Most parents work for a living. So adding our own enrichment makes more sense than regular aftercare. By your logic, why have soccer coaches - you can just kick the ball around yourself. Why sign your kids up for piano lessons - teach them yourself. If you don't think a good teacher brings skills then I guess your only option would be to quit work and home school. A fine choice as long as its yours. But, for most of us, that doesn't work.

The part that fascinates me is why you would call names at someone who encourages other parents to trust their own judgement. What works for my family might not work for yours. No big deal. I'm sure you know how to raise your own kids better than I could, just as I do the best I can for mine.
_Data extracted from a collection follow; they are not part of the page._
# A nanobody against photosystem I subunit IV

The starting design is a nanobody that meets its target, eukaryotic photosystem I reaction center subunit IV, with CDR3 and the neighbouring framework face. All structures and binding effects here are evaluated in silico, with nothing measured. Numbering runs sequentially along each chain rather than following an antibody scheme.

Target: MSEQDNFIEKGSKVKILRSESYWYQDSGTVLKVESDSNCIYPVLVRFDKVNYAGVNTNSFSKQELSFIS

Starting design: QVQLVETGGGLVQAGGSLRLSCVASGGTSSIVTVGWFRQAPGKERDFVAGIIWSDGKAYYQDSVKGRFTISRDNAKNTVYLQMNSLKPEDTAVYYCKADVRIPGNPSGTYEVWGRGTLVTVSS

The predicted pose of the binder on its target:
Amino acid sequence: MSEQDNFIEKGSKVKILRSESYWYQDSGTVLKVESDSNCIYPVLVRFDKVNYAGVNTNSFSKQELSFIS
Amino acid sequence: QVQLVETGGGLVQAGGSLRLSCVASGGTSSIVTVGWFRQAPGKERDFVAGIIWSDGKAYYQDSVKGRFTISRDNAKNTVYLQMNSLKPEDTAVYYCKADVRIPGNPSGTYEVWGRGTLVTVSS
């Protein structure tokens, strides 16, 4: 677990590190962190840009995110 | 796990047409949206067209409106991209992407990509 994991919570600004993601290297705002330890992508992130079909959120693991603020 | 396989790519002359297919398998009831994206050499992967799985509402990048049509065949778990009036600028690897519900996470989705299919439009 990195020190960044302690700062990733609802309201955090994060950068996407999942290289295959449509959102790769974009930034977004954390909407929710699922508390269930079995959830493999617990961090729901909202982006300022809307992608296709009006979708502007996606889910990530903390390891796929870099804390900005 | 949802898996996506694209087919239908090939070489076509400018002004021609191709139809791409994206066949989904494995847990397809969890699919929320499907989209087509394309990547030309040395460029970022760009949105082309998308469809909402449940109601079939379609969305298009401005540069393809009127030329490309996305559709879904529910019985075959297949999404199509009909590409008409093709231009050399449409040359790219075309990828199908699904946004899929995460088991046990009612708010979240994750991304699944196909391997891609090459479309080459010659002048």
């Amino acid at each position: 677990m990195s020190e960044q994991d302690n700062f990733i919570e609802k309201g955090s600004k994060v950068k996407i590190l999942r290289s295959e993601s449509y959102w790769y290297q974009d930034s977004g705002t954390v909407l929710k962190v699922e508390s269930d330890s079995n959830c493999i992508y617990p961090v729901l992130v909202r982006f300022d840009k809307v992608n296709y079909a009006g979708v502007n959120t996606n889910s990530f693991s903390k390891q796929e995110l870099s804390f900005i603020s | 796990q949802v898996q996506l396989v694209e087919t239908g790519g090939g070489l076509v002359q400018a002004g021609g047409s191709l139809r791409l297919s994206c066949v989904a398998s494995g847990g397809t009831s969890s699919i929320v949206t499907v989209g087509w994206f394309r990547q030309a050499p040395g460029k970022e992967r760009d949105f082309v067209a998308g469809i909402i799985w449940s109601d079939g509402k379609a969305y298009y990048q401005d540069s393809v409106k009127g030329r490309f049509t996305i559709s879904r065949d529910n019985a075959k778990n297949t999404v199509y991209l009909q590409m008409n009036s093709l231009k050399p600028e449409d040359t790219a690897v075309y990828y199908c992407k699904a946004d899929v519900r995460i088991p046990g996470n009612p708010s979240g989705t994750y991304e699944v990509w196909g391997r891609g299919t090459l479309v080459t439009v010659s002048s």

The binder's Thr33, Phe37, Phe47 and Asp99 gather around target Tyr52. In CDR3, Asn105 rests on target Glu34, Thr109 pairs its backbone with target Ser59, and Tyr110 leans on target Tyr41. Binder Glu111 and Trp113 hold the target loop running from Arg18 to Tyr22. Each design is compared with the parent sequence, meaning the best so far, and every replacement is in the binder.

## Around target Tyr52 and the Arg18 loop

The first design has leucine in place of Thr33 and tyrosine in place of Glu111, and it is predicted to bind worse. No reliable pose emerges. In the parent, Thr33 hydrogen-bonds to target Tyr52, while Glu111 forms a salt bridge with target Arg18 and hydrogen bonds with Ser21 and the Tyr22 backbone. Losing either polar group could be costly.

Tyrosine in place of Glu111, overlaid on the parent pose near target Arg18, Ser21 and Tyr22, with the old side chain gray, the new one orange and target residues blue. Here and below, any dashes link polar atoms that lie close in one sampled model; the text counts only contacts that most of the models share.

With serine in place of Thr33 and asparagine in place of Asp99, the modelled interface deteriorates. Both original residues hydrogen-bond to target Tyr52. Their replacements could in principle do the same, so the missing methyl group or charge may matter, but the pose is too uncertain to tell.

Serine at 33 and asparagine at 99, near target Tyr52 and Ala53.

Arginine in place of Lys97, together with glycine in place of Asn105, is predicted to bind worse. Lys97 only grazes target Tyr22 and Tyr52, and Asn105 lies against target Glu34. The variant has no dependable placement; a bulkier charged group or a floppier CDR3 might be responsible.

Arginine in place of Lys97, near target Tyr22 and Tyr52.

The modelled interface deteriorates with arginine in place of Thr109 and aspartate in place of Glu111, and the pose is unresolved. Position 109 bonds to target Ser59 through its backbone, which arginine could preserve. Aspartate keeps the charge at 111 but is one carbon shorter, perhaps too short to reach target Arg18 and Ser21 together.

But to say I'm lazy for offering my child "extras" just doesn't make sense.

Do you always lash out at others who make different choices than you?
Is it important to you that everyone be the same?
If you ever feel the nasty bitterness is unproductive, therapy and medication can often be helpful.



Yes, I tend to call lazy parents lazy.

The kid is in 4th grade for goodness sakes. How in depth of a study of literature do you think she needs? She isn't seeking a Phd in it. Pick a good book desigend for that age level, read it also, and then discuss. The basic educated, professional working parent in the DC area should be more than capable of doing this and it should be something they would want to do and not consider it an "extra" Trying to compare the activity of reading a book and discussing it with your child vs. teaching a sports skill or a musical skill is silly.
Anonymous
Private schools charging $27-30K should be the first stop, and yes, they should be meeting your child where they are -- behind, in the middle or advanced. This is the least one will expect (and often receive) from a local DC Public School. It's curious no one names the schools in question, it's an anonymous forum. I'd be very interested in the grades and schools in question, a service to all to be more informed.
Anonymous
Agree that privates should essentially be meeting the needs of the majority of families unless the child needs some spot help or is truly working above grade level. Any school cannot possibly meet the exact needs of all children.
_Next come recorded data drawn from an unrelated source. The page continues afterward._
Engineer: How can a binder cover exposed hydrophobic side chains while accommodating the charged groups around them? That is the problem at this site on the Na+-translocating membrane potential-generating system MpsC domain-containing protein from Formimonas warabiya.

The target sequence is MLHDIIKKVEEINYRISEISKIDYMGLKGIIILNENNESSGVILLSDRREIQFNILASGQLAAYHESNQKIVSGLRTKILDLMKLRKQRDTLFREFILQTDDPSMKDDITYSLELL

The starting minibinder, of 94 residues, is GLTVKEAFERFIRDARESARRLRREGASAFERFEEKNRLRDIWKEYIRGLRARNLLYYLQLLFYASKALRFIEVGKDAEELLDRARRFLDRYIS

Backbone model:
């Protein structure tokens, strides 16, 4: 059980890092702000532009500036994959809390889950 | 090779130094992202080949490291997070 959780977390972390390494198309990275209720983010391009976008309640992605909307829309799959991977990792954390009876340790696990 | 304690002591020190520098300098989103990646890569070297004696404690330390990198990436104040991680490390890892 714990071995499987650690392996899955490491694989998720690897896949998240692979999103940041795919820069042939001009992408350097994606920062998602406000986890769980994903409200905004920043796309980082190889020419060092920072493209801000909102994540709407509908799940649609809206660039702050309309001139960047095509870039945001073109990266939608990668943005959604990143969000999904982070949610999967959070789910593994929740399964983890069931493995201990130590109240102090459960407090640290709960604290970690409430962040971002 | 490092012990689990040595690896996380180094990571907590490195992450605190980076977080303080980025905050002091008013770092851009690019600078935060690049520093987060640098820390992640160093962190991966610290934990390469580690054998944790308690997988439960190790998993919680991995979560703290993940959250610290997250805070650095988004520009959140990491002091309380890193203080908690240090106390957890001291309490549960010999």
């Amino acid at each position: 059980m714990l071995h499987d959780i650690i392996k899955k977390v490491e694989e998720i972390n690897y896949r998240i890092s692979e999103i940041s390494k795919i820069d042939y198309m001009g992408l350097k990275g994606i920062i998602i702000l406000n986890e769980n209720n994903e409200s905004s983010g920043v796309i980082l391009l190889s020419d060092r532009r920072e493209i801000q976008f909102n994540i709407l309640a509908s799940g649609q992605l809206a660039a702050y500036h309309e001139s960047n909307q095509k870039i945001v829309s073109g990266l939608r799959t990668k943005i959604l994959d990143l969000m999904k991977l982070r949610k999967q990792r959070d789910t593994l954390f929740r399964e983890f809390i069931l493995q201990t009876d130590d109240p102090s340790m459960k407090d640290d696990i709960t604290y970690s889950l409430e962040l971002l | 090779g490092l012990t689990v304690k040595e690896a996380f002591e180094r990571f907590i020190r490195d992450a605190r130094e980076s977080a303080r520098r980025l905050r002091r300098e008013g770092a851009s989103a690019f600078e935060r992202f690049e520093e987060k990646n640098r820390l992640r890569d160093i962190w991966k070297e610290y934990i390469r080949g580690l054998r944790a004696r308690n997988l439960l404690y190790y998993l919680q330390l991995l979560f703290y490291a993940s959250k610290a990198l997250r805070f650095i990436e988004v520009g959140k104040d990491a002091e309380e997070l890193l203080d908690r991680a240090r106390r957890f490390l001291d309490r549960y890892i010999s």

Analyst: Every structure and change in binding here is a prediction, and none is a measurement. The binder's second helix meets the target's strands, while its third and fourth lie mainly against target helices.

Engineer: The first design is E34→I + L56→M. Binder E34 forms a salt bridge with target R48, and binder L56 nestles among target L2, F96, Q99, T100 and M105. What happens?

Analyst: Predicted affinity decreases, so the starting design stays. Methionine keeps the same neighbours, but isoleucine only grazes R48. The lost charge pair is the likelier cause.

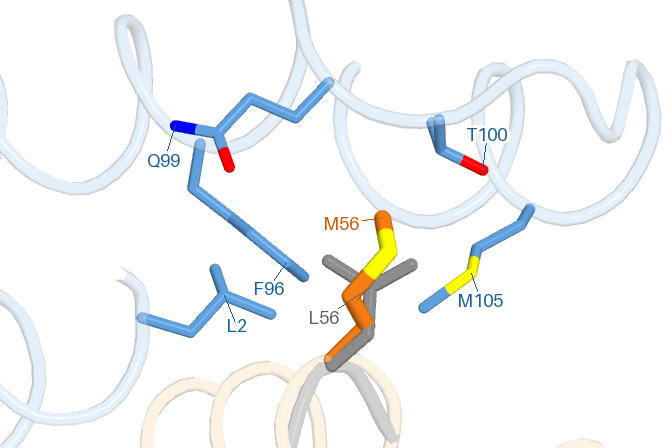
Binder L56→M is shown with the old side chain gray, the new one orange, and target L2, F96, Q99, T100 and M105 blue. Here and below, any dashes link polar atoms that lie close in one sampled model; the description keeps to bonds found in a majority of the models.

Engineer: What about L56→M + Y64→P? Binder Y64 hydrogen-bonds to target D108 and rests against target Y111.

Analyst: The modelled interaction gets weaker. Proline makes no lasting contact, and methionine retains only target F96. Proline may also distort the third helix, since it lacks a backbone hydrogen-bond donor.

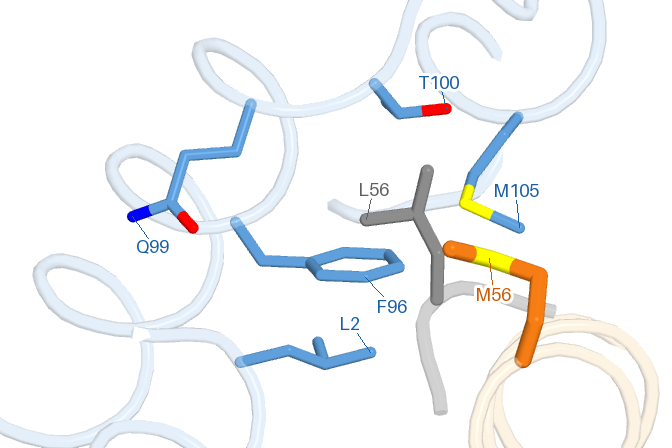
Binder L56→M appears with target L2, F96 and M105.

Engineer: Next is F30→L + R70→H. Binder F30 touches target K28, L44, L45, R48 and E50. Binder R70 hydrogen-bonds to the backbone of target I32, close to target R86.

Tutoring is fine to a certain extent and when done in moderation to resolve a specific issue. Anything more is either having your child in a school in which they are in over their heads or a parent's selfish need for competitive winning. In either case, this is not good for the child in terms of either self-confidence or excessive pressure to succeed.

I have personally witnessed one family who started prepping their child for the SATs in early MS (weekly tutoring) and then watched at least 7 other families in that class do the same thing in response. Can't allow another child to get ahead of their own! All determined to have their kids take the tests multiple times in MS when the test scores don't get recorded to their records. And this is a K-8 school in which they are prepping their kids for college rather than getting them prepared for the SSATs which fall in a year.

For the school listed above that has half of the kids being tutored, I don't think it is about the school. I believe it is a case of parents trying to live their dreams through their children.

Much of today's rationale for tutoring is just insane and a reflection of how competive we all are in this region. We really need to make our kids' needs the priority and stop putting so much pressure on them.